**TASK REQUIREMENTS**
Below are the records; copy out every line that holds the word "NEVFAGLDDGKLNNRLLTQLVKALLDAEDLAEQGRDTPEVQALIAKIKAAEEKLIELGDEEDPEIEKLVYEIVAKMQAMQNQ".

**SUPPLIED ENTRIES**
Segment Open

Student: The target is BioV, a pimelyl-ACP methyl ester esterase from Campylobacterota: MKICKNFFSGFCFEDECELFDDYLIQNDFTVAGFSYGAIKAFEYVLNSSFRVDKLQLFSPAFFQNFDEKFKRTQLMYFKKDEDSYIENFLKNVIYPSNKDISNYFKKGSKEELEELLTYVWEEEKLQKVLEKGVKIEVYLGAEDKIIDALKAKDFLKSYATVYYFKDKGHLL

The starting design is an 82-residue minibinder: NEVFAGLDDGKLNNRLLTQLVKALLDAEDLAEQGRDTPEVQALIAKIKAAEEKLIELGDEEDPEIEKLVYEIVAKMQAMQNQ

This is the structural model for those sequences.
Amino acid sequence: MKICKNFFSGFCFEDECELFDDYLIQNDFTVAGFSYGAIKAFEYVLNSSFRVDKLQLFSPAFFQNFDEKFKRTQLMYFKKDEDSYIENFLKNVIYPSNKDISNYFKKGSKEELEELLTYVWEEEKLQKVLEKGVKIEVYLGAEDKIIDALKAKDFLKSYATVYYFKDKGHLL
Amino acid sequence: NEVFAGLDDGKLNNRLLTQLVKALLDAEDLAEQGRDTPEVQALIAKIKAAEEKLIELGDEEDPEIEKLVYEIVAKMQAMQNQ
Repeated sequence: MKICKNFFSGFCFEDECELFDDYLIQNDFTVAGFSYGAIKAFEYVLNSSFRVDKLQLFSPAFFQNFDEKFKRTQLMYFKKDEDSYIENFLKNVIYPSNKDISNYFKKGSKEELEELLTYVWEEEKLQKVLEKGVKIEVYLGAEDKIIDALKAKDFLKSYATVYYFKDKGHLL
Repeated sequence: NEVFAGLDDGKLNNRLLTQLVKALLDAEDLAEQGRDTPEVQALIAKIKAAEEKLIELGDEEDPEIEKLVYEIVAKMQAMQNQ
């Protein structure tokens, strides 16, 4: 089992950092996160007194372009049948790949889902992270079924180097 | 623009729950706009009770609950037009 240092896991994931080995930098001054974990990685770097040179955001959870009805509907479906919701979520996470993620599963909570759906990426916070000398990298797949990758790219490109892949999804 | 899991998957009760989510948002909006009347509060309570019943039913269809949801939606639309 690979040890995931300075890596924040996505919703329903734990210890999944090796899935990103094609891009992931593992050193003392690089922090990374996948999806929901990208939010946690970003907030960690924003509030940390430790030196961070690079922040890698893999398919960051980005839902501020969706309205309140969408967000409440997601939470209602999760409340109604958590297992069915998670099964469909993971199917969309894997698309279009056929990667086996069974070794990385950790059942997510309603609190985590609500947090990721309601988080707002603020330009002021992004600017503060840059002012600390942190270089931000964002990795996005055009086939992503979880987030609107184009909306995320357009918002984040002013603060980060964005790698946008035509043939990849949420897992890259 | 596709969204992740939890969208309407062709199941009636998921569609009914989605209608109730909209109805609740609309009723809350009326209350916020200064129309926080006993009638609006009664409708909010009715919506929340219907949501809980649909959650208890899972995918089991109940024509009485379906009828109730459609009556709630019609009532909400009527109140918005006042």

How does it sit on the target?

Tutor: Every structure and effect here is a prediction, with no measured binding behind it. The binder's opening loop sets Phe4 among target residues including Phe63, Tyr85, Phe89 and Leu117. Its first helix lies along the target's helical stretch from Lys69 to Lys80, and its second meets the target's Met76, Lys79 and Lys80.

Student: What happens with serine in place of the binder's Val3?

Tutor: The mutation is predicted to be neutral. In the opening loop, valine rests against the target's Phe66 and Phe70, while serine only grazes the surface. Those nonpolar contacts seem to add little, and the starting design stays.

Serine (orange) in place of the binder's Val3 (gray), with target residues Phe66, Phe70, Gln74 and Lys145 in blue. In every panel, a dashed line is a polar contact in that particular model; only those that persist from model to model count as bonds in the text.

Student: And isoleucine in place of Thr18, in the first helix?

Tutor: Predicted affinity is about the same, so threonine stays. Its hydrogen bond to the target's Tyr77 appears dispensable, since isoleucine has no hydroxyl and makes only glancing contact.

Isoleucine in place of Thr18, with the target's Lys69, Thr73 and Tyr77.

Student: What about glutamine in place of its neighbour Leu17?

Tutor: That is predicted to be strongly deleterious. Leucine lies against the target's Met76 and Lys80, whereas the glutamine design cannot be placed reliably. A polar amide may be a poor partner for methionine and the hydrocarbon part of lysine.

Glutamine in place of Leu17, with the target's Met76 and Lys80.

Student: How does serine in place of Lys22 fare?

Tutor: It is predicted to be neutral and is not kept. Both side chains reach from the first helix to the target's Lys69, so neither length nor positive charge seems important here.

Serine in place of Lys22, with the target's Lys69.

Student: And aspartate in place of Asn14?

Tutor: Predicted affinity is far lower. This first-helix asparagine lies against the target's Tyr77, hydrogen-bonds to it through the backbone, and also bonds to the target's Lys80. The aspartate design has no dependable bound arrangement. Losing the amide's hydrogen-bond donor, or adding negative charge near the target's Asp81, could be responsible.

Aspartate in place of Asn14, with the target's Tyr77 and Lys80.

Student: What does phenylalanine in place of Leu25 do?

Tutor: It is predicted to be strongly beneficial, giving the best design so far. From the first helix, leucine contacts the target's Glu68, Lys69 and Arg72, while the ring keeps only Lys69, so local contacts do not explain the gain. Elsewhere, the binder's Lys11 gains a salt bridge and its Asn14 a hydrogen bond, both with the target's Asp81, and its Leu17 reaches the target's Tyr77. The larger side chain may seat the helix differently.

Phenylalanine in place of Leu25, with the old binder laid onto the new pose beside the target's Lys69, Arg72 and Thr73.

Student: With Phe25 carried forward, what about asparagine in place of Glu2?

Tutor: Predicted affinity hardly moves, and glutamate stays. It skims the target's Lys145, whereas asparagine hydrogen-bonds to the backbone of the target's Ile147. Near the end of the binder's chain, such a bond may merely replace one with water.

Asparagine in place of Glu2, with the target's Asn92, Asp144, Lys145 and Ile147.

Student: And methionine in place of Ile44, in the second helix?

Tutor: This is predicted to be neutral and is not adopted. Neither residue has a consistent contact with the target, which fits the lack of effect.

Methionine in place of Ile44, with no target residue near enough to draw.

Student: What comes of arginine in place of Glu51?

Segment Closed
Segment Open

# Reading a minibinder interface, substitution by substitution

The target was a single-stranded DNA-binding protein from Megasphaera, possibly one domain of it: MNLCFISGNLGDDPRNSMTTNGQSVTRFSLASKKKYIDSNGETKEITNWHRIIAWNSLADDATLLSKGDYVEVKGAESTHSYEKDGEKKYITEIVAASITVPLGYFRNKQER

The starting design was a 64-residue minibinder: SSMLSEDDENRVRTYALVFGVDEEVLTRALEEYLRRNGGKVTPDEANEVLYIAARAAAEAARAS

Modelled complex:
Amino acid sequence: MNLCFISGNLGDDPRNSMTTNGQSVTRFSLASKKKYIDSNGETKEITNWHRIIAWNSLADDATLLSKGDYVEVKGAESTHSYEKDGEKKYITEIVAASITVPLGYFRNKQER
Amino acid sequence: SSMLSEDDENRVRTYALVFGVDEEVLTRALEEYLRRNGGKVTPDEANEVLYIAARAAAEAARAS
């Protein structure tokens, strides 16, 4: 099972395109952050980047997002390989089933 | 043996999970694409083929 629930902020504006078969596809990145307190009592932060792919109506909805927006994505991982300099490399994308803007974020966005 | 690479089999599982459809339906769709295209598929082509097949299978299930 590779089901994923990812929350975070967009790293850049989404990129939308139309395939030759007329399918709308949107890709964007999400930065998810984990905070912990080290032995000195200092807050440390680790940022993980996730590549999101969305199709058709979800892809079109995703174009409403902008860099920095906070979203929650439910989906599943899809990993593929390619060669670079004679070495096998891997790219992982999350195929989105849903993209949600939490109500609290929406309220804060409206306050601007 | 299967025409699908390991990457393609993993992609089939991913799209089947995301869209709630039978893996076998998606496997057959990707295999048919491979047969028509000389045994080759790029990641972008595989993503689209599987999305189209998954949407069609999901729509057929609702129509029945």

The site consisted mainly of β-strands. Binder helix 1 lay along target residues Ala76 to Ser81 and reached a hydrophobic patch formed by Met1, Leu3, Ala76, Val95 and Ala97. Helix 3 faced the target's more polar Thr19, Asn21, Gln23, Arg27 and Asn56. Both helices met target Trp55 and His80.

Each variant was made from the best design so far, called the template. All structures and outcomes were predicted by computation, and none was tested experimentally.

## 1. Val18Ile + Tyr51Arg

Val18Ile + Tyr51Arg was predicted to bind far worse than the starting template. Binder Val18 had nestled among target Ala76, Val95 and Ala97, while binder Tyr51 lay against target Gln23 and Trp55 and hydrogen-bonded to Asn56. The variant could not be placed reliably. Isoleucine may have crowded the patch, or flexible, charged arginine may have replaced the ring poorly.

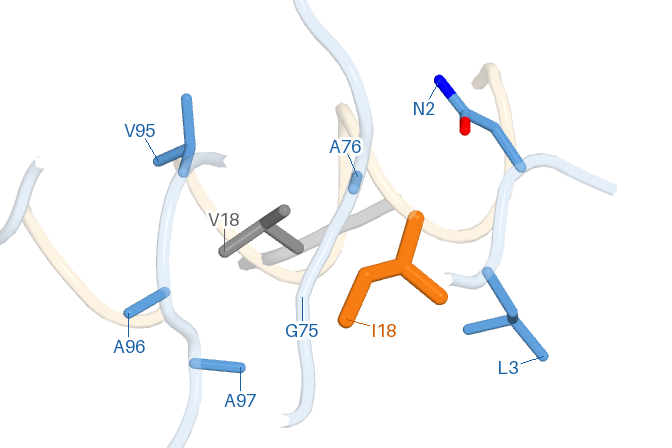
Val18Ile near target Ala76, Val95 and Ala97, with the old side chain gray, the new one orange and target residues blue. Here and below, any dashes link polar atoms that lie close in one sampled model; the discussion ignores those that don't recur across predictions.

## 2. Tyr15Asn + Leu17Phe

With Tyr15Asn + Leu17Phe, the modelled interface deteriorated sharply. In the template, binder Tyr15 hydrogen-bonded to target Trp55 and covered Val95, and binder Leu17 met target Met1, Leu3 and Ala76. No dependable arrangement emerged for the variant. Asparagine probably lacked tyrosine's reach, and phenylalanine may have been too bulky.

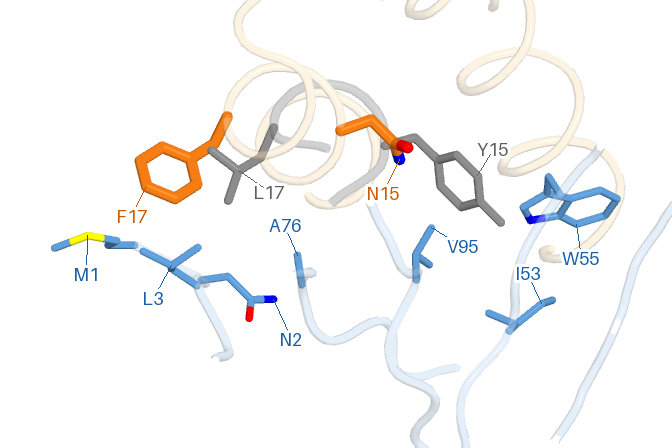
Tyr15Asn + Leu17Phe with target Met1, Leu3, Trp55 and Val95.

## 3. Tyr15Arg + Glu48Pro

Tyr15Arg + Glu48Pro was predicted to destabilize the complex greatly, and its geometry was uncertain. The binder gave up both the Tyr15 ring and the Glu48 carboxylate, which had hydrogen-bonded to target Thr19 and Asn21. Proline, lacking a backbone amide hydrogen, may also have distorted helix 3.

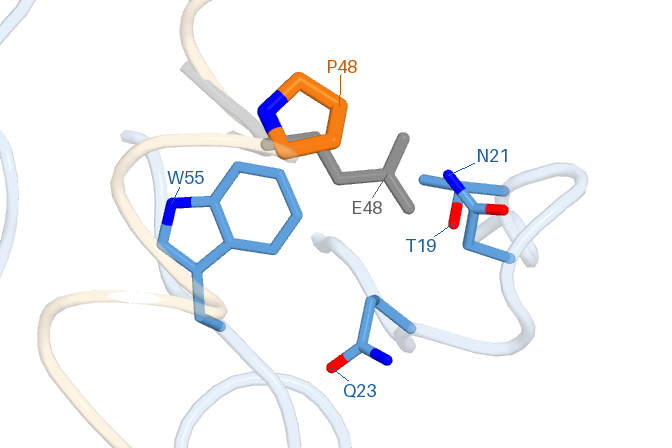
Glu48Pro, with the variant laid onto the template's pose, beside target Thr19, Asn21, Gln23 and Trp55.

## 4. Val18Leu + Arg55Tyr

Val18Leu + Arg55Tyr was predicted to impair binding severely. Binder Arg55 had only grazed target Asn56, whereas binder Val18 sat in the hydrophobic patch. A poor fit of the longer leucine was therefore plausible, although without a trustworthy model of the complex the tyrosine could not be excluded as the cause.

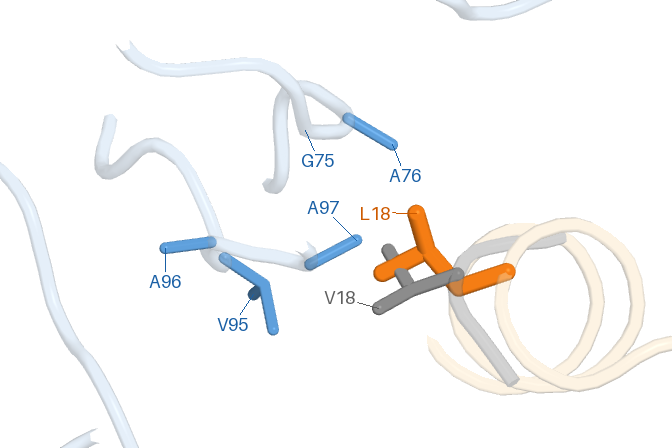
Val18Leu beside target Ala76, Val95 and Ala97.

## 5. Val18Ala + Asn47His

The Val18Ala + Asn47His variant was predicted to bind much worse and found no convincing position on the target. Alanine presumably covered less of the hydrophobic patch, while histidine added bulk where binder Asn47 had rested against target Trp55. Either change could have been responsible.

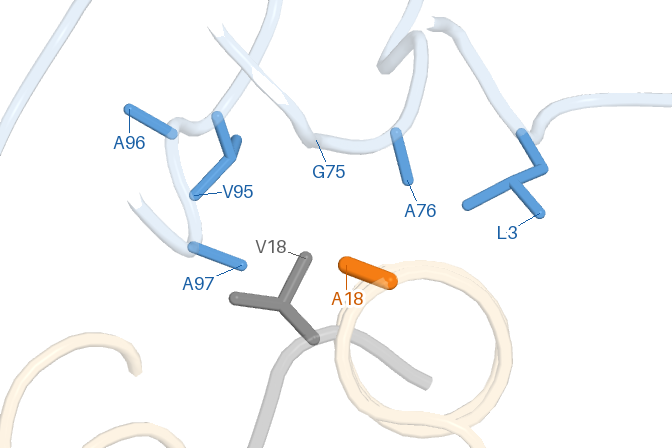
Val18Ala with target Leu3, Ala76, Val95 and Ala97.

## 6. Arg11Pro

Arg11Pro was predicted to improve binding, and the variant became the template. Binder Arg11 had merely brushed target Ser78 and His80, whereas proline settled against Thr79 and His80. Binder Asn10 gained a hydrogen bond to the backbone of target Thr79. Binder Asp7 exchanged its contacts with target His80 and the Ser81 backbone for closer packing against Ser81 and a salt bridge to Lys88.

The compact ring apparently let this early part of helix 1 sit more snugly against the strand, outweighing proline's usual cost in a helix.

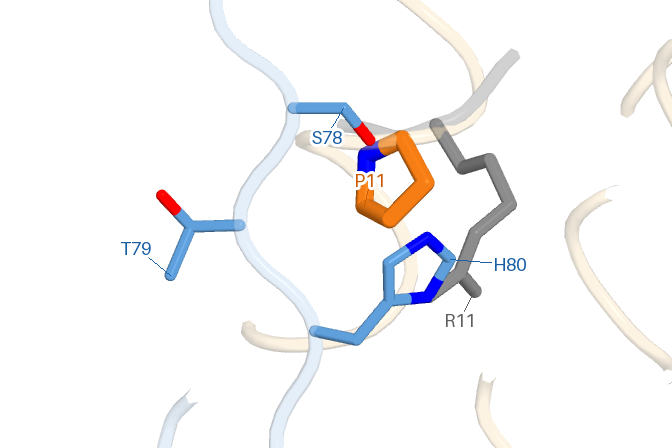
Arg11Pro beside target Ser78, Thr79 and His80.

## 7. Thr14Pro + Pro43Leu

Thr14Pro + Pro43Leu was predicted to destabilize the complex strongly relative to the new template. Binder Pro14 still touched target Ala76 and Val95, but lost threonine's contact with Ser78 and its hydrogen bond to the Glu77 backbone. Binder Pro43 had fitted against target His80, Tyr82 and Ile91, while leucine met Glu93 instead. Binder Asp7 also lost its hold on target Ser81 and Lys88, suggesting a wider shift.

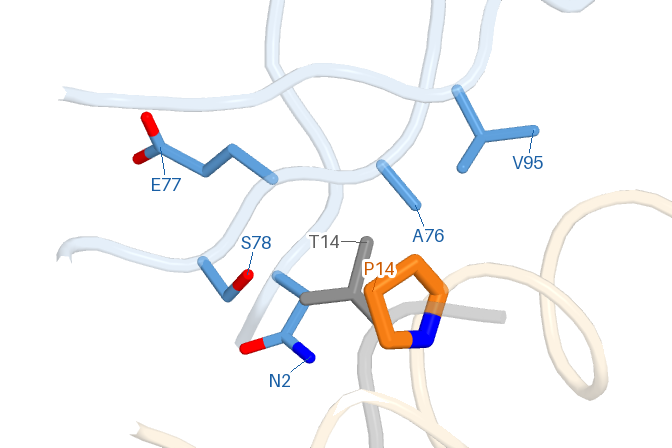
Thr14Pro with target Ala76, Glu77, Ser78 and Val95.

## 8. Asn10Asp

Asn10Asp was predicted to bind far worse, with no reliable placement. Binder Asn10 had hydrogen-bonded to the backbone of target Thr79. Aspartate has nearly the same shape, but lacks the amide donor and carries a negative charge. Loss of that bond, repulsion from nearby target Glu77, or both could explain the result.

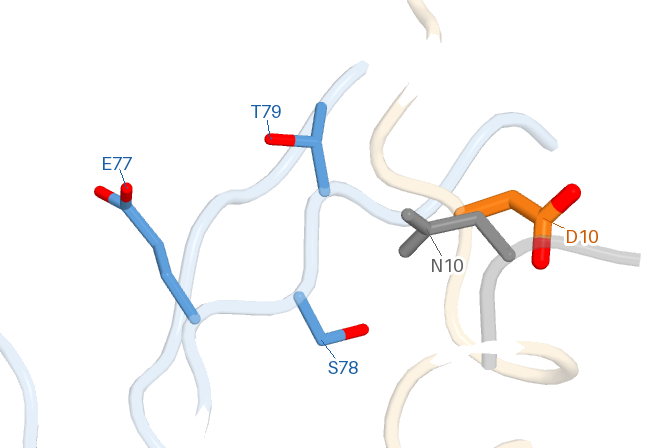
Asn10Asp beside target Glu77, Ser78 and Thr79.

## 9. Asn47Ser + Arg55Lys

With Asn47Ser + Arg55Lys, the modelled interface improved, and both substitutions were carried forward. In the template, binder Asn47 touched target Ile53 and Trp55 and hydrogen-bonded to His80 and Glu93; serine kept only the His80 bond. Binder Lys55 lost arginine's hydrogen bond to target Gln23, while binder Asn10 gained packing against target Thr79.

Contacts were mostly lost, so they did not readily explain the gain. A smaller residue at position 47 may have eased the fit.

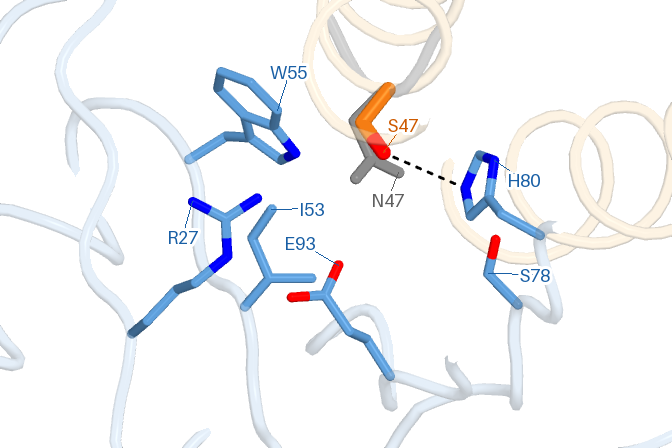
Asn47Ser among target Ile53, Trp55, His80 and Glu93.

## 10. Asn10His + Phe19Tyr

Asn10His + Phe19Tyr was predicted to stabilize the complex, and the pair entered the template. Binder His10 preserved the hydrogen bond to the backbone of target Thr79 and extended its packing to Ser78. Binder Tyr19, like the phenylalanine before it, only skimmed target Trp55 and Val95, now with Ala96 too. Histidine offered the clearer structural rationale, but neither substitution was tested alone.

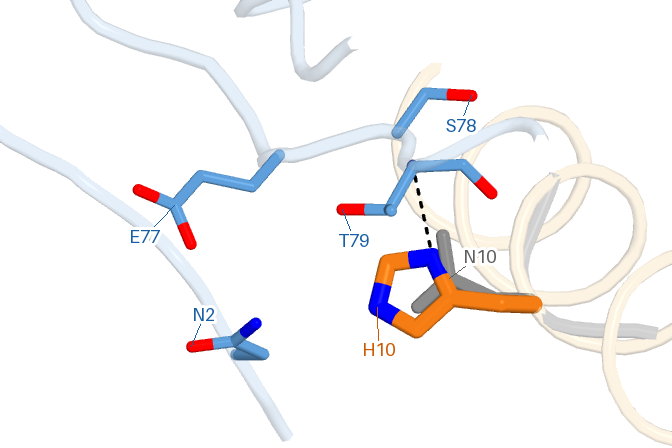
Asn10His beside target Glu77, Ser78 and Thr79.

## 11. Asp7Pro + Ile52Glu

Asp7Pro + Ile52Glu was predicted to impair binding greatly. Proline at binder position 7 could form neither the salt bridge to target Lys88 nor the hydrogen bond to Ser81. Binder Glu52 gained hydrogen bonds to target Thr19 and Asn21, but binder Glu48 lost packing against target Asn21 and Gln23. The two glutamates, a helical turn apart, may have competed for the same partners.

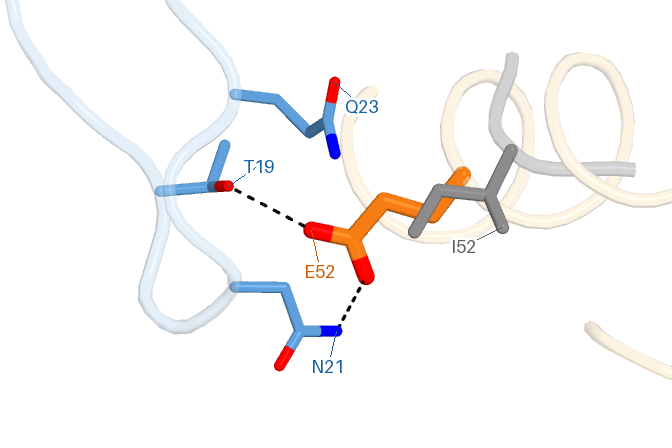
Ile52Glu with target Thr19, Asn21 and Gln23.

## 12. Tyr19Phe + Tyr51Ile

Segment Closed

**EXPECTED OUTPUT**
The starting design is an 82-residue minibinder: NEVFAGLDDGKLNNRLLTQLVKALLDAEDLAEQGRDTPEVQALIAKIKAAEEKLIELGDEEDPEIEKLVYEIVAKMQAMQNQ
Amino acid sequence: NEVFAGLDDGKLNNRLLTQLVKALLDAEDLAEQGRDTPEVQALIAKIKAAEEKLIELGDEEDPEIEKLVYEIVAKMQAMQNQ
Repeated sequence: NEVFAGLDDGKLNNRLLTQLVKALLDAEDLAEQGRDTPEVQALIAKIKAAEEKLIELGDEEDPEIEKLVYEIVAKMQAMQNQ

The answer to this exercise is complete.